■ **ASSIGNMENT**: If pictures appear among the lines below, leave them out while you return exactly the lines from the one with "Asp104Arg and Asp103Gly" through the one with "Leu33Phe next to".

Entries taken from a collection:
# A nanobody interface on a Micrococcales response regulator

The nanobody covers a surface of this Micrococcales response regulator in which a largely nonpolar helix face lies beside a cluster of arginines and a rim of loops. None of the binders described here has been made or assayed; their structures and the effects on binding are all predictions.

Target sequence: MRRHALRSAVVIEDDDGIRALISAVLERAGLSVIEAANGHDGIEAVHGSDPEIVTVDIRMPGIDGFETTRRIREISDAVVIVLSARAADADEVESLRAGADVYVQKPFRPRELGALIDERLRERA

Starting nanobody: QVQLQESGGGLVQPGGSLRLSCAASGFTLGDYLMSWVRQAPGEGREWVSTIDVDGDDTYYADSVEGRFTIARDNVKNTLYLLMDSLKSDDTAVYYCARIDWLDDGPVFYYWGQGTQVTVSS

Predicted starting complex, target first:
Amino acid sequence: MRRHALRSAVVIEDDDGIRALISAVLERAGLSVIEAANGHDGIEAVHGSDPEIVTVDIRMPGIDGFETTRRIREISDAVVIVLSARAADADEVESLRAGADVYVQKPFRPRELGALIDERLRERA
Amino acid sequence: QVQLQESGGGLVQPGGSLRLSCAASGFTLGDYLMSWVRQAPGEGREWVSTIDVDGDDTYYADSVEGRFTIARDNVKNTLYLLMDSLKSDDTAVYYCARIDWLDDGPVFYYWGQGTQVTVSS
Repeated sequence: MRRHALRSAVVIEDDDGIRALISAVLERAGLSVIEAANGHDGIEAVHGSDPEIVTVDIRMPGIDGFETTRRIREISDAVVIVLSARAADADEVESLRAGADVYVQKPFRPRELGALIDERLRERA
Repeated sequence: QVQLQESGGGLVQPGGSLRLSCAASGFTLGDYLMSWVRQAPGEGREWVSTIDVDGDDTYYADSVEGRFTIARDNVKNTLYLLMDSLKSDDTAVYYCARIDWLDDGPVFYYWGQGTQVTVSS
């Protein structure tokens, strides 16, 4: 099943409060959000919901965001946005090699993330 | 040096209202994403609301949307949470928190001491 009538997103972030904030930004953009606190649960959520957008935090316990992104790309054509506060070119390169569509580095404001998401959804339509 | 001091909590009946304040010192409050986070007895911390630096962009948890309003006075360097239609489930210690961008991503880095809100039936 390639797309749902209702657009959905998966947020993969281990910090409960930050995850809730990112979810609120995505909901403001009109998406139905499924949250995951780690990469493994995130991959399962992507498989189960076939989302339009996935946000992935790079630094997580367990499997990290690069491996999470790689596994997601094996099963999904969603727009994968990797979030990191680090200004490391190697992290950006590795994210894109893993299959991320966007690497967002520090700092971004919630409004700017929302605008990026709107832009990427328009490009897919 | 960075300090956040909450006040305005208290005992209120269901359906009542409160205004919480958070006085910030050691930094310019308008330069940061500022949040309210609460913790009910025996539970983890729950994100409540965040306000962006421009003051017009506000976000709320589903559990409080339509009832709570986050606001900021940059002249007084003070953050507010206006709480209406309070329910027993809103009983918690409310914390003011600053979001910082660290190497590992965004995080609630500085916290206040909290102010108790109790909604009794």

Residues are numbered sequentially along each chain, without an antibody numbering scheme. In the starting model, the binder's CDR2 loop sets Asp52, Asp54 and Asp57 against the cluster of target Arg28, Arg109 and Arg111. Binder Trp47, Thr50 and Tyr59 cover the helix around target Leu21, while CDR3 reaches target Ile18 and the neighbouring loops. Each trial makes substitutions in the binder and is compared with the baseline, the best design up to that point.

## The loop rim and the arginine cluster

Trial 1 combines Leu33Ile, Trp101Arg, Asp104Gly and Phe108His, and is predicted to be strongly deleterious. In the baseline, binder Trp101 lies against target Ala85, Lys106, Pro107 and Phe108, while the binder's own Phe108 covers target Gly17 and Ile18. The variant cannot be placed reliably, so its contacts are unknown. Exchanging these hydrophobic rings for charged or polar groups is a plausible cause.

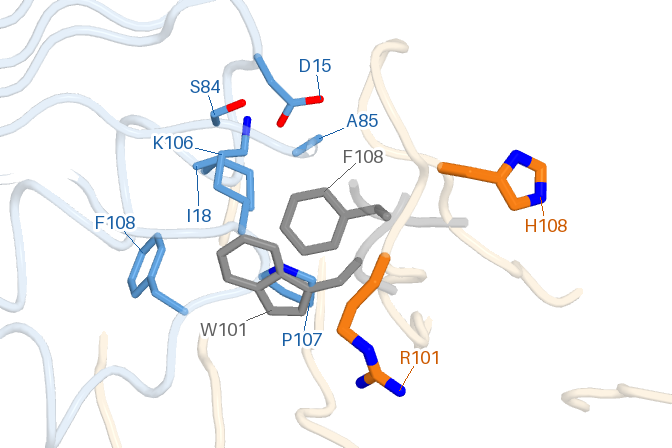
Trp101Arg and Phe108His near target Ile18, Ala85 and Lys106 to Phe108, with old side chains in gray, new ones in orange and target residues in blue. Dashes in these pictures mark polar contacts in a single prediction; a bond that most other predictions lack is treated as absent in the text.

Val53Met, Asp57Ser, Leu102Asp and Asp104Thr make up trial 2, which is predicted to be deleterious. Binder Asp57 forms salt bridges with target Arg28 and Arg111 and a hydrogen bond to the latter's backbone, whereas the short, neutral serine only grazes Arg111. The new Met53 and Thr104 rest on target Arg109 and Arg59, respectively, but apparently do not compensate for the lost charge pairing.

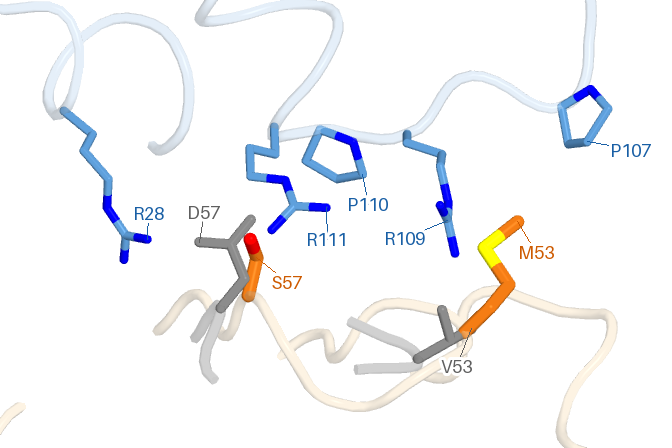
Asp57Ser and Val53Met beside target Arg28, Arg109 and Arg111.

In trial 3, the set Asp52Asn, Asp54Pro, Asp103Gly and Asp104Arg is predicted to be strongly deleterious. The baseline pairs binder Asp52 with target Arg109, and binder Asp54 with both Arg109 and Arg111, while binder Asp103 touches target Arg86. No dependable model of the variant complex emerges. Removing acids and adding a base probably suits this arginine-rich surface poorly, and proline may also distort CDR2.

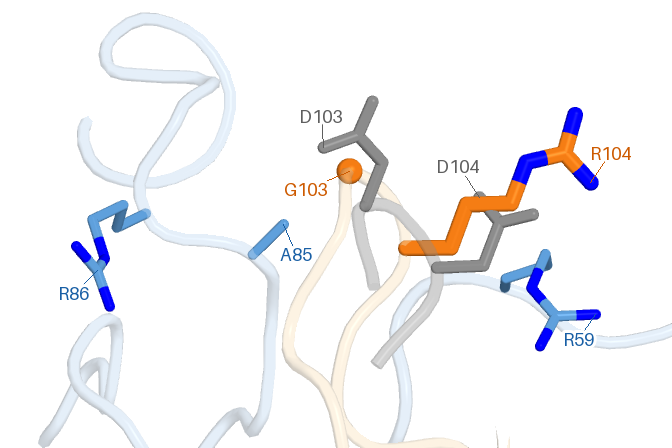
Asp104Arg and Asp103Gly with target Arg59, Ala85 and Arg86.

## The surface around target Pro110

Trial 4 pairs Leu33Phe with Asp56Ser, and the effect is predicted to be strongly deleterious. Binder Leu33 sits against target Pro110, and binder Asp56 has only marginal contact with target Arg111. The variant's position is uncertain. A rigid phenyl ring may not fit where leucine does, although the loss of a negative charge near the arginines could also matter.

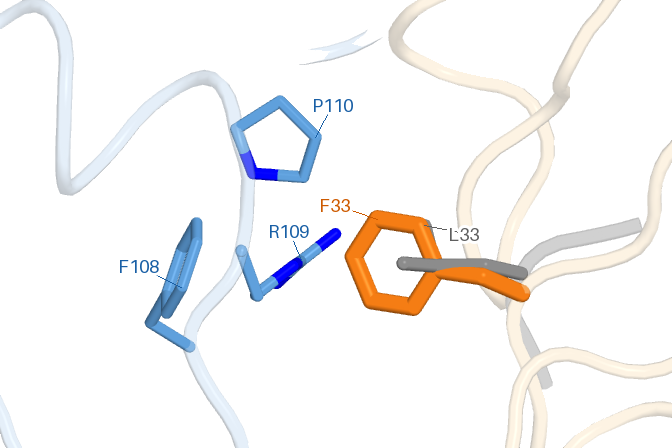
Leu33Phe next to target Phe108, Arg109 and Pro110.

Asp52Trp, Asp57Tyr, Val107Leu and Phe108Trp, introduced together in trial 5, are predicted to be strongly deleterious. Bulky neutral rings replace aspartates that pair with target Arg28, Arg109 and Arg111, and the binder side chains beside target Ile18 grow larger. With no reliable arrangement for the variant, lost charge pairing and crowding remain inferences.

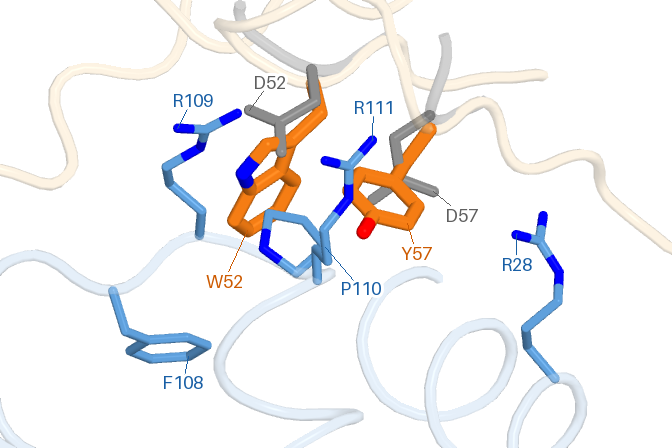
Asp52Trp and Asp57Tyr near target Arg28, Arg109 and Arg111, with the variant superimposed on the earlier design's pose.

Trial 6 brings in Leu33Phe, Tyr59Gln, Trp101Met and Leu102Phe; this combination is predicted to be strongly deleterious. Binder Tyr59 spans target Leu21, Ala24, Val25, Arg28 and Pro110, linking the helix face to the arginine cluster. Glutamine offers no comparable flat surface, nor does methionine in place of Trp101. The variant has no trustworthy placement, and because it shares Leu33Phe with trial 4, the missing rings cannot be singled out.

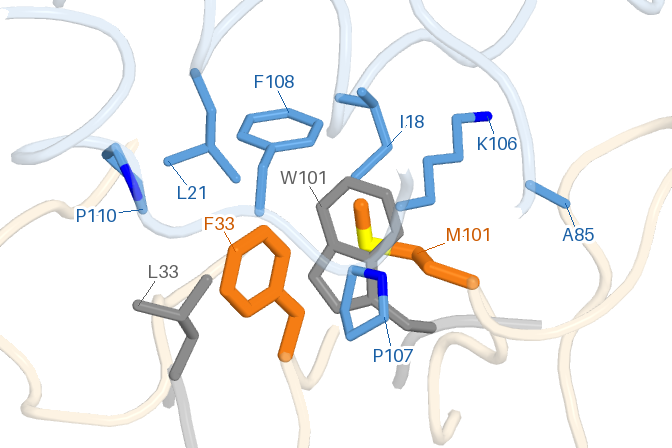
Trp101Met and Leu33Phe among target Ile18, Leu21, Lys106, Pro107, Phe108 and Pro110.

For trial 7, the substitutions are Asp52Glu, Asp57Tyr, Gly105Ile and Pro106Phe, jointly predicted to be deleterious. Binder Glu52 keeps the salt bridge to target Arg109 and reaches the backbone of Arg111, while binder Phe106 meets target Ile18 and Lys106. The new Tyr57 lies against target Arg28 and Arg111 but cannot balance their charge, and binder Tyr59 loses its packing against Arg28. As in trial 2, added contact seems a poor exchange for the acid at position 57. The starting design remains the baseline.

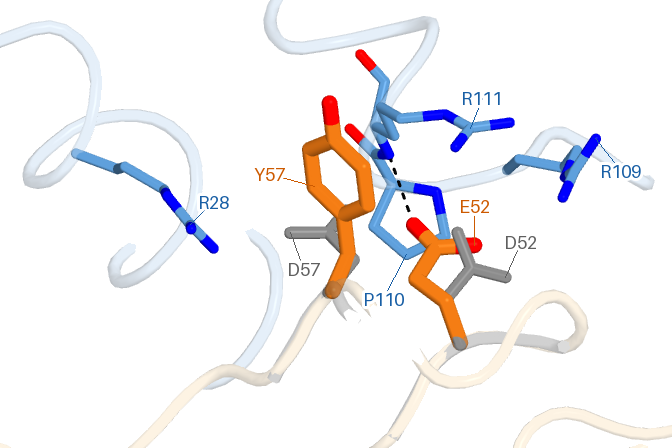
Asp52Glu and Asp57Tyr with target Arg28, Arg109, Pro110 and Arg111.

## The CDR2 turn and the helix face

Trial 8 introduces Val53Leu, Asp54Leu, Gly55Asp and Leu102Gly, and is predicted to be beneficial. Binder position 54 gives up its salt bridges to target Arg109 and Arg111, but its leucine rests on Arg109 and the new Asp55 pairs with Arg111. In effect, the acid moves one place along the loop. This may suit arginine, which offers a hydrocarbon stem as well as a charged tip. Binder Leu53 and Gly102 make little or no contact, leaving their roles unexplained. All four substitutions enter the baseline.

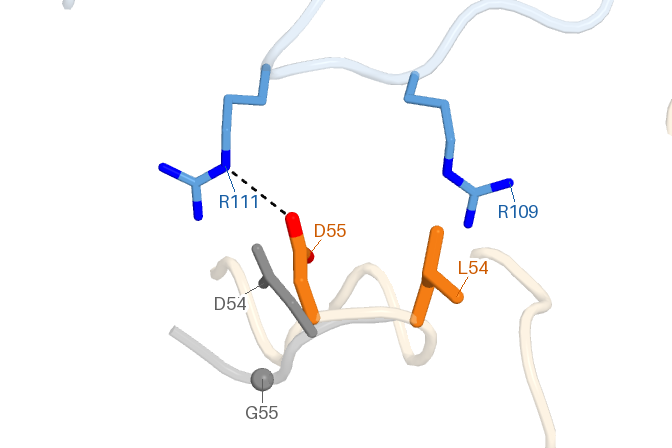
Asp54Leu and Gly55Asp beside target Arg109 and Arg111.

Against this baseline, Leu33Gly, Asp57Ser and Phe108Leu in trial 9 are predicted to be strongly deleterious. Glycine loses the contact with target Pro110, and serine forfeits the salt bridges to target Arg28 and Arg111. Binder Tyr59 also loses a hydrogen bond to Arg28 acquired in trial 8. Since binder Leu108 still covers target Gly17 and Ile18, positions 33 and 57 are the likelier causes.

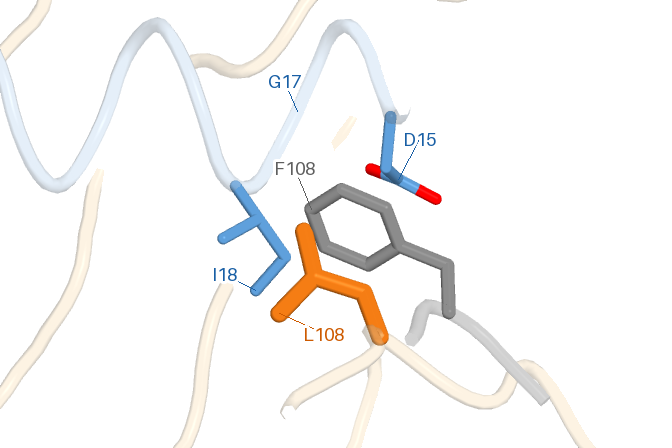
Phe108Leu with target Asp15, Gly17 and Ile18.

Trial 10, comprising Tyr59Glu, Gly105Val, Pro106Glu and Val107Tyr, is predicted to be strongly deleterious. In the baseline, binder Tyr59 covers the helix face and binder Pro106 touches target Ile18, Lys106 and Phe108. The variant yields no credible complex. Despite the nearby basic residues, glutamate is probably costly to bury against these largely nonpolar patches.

■ **RESULT FOR THIS EXERCISE**:
Asp104Arg and Asp103Gly with target Arg59, Ala85 and Arg86.

## The surface around target Pro110

Trial 4 pairs Leu33Phe with Asp56Ser, and the effect is predicted to be strongly deleterious. Binder Leu33 sits against target Pro110, and binder Asp56 has only marginal contact with target Arg111. The variant's position is uncertain. A rigid phenyl ring may not fit where leucine does, although the loss of a negative charge near the arginines could also matter.

Leu33Phe next to target Phe108, Arg109 and Pro110.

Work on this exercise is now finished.